By "access-tiering," I mean any policy by network owners to condition content or service providers' right to provide content or service to the network upon the payment of some fee. These fees are independent of basic Internet access fees. No one questions the right of network owners to charge Google for the bandwidth it uses. Instead, "access-tiering" adds an additional tax on network innovators based upon the particular service being offered.
Today, Lessig says that he is comfortable with charging content providers higher access fees for different service tiers so long as everybody pays the same price:
The zero discriminatory surcharge rules are just that -- rules against discriminatory surcharges -- charging Google something different from what a network charges iFilm. The regulation I call for is a "MFN" requirement -- that everyone has the right to the rates of the most favored nation.

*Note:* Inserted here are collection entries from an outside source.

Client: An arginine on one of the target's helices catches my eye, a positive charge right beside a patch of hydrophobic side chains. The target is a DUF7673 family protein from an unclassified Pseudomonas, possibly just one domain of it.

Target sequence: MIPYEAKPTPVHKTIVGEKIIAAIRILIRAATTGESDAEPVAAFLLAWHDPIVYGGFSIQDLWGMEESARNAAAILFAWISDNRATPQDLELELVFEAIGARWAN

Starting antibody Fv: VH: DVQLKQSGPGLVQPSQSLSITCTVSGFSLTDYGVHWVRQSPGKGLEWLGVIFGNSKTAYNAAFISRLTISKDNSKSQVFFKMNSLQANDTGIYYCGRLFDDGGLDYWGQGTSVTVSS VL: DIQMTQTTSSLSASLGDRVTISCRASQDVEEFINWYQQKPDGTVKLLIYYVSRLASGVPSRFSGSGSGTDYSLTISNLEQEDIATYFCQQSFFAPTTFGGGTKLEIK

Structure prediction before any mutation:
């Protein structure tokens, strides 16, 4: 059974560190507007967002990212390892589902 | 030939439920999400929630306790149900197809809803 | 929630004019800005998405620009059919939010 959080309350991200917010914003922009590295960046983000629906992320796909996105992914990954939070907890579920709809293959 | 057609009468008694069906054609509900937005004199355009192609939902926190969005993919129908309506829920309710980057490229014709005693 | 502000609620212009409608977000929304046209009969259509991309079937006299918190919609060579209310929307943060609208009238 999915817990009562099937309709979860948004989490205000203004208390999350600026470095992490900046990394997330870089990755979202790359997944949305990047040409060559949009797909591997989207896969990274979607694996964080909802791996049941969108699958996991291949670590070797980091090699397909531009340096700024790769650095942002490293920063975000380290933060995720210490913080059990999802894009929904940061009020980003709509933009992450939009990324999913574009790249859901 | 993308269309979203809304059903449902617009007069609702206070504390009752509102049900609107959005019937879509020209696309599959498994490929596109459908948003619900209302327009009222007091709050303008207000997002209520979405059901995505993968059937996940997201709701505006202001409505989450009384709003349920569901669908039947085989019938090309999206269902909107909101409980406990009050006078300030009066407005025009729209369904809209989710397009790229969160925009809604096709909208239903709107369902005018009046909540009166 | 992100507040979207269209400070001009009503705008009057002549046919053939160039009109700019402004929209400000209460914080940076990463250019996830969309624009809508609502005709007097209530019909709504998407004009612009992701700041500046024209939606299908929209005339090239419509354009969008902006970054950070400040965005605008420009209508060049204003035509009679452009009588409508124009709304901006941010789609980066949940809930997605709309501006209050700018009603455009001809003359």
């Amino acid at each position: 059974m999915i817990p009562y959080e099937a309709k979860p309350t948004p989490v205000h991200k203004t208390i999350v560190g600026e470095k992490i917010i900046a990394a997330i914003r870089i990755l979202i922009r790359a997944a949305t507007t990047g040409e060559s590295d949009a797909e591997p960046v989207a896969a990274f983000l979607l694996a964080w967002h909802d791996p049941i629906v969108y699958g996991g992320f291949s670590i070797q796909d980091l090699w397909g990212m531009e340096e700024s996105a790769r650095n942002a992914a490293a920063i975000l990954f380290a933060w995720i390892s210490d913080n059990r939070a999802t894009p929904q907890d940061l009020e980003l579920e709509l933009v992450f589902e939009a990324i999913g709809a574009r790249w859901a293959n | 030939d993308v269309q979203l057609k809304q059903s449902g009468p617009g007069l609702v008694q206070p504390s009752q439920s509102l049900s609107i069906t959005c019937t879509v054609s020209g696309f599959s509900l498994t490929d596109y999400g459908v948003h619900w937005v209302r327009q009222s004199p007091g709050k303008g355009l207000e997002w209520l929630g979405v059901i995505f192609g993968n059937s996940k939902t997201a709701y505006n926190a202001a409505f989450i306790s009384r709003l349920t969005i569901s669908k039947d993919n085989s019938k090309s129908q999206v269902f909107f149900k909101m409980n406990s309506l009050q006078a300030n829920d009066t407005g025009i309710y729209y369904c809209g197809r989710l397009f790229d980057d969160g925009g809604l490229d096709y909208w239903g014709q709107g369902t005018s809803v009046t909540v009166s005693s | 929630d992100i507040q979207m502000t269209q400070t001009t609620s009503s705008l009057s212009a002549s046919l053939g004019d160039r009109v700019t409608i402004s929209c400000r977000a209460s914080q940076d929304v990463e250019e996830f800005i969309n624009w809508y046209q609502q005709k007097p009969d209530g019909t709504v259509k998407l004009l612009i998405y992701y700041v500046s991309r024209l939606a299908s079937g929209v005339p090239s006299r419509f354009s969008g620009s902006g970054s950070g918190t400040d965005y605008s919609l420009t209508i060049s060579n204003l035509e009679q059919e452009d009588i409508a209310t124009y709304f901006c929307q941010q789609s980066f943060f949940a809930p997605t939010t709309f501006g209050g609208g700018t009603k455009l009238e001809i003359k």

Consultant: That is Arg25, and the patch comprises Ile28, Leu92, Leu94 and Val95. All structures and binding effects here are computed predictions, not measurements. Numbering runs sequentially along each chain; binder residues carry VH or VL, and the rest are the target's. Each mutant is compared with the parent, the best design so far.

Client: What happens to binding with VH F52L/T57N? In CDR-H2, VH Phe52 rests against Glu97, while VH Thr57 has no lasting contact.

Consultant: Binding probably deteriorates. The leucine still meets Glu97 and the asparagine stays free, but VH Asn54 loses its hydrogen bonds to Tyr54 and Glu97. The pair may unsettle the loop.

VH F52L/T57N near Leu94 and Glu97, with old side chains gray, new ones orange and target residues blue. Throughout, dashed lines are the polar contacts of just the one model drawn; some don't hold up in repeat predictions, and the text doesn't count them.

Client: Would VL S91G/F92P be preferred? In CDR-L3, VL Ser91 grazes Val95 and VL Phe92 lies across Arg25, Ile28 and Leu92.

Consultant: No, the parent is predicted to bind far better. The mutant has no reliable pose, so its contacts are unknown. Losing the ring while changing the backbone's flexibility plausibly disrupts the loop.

So Lessig's current view is that so long as all providers are treated equally -- that none are given better pricing than others -- then everything is fine and dandy, even if some content providers are in a better position to pay the surcharges than others.
Just a couple of years ago, his position was that any access tiering that allowed wealthier companies to enjoy an advantage over other companies was problematic.
It seems fair to say then, that his views on Net Neutrality have changed, and that he's softened his views on access-tiering.
Lessig could very well be right to take the position that he does today. But it certainly doesn't seem like the position he held 2 years ago.